====== Record set ======

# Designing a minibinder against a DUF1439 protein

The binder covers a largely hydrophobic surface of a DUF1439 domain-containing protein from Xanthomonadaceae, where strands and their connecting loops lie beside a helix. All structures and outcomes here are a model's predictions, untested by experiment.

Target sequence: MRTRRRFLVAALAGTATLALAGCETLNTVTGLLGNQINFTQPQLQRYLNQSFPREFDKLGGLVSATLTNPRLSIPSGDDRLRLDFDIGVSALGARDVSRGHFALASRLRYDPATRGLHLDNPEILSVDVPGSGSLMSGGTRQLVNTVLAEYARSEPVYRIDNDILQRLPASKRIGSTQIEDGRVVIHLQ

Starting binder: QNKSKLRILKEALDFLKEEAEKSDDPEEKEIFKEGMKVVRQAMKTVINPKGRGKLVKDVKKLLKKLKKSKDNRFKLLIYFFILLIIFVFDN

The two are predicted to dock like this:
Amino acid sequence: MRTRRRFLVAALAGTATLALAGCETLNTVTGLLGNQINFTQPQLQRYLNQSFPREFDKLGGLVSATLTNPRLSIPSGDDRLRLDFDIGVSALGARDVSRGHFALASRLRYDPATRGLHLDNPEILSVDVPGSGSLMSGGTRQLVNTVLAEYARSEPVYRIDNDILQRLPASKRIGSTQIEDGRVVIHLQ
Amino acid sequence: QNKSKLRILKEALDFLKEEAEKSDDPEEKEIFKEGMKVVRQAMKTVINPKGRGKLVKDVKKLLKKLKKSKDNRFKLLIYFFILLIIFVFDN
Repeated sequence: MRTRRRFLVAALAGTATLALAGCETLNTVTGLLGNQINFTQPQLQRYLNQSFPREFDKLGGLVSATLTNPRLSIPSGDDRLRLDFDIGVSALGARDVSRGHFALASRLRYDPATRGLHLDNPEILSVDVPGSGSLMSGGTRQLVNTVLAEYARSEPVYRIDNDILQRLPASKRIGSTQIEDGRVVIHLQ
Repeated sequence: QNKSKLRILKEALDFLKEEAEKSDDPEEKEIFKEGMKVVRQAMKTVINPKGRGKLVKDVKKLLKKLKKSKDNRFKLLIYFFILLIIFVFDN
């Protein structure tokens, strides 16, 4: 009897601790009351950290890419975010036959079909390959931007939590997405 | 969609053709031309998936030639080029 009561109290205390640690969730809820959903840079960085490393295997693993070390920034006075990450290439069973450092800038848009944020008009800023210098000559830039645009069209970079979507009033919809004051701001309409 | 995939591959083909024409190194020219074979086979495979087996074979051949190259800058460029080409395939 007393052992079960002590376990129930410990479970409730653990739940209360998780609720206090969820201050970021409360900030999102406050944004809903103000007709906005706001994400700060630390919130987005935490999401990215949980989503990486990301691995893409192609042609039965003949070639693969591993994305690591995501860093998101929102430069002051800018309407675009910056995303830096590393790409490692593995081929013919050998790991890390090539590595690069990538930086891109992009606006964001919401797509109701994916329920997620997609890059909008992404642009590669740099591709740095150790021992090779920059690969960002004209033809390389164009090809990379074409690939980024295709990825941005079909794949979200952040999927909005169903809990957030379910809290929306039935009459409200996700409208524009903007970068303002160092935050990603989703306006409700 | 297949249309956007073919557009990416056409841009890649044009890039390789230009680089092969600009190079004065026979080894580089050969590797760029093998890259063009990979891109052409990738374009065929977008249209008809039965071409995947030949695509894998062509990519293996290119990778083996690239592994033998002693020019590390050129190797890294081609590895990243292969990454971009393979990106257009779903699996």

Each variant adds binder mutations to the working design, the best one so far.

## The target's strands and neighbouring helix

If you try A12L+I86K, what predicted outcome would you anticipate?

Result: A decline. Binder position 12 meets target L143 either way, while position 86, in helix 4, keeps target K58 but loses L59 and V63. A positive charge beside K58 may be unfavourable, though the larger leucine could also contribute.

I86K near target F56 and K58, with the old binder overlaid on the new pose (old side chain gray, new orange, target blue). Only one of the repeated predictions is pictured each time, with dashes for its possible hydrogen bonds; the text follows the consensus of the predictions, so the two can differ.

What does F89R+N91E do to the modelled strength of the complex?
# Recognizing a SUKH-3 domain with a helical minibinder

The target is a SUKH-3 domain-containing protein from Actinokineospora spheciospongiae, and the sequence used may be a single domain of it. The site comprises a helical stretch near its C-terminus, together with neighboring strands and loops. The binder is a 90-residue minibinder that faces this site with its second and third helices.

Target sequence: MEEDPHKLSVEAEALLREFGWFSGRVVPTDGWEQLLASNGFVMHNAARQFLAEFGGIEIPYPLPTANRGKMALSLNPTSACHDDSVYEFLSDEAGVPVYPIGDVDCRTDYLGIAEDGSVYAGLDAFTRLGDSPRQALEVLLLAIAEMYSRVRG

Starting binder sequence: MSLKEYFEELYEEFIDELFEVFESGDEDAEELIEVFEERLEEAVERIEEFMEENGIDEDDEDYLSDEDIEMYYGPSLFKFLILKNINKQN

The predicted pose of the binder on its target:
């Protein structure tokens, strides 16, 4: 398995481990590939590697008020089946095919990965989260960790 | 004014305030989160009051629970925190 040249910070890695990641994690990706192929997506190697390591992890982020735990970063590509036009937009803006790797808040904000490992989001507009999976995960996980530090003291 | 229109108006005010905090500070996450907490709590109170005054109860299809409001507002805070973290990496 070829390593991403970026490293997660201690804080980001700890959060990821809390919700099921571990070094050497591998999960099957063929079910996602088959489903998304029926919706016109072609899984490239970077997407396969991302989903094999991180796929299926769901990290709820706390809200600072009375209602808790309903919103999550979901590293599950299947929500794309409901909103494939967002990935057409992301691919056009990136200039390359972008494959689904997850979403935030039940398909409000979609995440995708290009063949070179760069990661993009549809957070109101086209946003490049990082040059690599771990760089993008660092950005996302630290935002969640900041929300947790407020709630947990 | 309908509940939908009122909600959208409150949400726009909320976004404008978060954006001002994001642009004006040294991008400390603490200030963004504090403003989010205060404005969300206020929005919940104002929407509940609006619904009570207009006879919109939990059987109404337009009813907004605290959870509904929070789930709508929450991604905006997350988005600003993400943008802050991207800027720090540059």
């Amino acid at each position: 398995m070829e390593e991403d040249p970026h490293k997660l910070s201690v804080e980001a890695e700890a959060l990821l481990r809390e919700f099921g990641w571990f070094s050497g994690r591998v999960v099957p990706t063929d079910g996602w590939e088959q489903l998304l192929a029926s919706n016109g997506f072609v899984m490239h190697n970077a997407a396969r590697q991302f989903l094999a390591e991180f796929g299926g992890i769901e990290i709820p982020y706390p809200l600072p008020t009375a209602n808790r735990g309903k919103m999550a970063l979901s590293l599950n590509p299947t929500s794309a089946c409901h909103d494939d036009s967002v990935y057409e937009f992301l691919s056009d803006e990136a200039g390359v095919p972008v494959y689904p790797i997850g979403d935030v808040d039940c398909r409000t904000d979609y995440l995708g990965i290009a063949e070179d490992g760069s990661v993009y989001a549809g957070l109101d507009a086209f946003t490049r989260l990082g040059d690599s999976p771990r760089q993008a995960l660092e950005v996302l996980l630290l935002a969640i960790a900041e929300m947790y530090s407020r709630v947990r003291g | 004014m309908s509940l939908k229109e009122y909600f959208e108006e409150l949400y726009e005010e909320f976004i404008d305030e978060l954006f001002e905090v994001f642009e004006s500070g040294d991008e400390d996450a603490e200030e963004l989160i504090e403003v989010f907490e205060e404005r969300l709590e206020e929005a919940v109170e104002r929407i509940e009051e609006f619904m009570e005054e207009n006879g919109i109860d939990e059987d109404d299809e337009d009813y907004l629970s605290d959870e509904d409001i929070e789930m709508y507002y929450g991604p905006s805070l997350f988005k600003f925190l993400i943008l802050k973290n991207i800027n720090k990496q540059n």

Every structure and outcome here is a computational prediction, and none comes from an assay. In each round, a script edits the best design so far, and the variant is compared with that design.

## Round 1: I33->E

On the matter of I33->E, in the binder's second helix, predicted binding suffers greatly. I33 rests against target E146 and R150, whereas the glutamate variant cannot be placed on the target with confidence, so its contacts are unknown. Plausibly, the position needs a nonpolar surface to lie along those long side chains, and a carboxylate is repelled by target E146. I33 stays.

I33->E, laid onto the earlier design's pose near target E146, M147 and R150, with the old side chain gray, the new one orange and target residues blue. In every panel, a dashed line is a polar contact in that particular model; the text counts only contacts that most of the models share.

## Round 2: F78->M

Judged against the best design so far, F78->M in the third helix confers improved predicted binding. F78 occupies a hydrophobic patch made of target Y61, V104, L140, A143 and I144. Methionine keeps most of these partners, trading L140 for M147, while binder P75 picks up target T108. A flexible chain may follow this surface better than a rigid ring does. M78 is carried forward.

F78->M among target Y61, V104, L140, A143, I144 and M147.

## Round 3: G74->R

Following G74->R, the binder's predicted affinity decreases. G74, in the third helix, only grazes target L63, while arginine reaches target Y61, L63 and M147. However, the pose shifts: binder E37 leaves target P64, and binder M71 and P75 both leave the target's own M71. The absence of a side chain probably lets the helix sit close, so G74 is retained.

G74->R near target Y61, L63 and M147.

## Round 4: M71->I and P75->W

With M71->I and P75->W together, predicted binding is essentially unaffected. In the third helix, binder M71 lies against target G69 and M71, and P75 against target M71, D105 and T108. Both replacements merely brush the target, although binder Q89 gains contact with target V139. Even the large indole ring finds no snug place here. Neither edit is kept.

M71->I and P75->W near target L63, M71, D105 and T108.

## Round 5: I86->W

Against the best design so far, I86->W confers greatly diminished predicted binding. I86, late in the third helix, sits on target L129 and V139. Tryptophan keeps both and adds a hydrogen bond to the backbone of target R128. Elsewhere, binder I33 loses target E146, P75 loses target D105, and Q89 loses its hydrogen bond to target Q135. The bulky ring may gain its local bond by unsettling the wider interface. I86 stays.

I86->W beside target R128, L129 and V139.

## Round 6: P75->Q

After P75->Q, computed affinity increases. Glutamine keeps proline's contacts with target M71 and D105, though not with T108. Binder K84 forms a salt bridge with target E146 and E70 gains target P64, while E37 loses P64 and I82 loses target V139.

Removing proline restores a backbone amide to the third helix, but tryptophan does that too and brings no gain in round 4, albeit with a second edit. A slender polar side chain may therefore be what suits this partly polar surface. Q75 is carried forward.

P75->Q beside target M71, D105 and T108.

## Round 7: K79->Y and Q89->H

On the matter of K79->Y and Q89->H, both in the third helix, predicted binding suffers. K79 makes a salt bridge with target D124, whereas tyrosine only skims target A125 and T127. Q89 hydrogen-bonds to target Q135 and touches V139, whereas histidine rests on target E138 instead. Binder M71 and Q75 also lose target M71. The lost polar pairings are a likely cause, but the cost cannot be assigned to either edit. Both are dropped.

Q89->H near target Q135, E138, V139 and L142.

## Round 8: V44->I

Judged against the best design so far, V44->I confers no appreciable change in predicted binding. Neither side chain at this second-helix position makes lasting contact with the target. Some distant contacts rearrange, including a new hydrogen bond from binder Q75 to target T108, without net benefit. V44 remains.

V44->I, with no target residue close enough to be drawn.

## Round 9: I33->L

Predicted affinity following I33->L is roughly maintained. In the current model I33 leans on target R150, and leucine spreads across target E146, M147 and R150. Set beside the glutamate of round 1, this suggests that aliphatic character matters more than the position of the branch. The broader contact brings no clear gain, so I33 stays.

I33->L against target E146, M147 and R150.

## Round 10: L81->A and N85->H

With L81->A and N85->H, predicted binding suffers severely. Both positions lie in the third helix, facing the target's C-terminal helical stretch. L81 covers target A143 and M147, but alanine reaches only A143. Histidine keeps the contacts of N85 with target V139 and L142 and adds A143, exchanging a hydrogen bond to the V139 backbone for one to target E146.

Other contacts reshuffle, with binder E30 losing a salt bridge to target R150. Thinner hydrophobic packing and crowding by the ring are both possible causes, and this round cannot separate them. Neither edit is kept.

======

- [Task details] Begin at the line above that has "V44->I, with no" and stop after the line that has "With L81->A and", copying each line exactly and adding nothing else.

- [Answer space]
V44->I, with no target residue close enough to be drawn.

## Round 9: I33->L

Predicted affinity following I33->L is roughly maintained. In the current model I33 leans on target R150, and leucine spreads across target E146, M147 and R150. Set beside the glutamate of round 1, this suggests that aliphatic character matters more than the position of the branch. The broader contact brings no clear gain, so I33 stays.

I33->L against target E146, M147 and R150.

## Round 10: L81->A and N85->H

With L81->A and N85->H, predicted binding suffers severely. Both positions lie in the third helix, facing the target's C-terminal helical stretch. L81 covers target A143 and M147, but alanine reaches only A143. Histidine keeps the contacts of N85 with target V139 and L142 and adds A143, exchanging a hydrogen bond to the V139 backbone for one to target E146.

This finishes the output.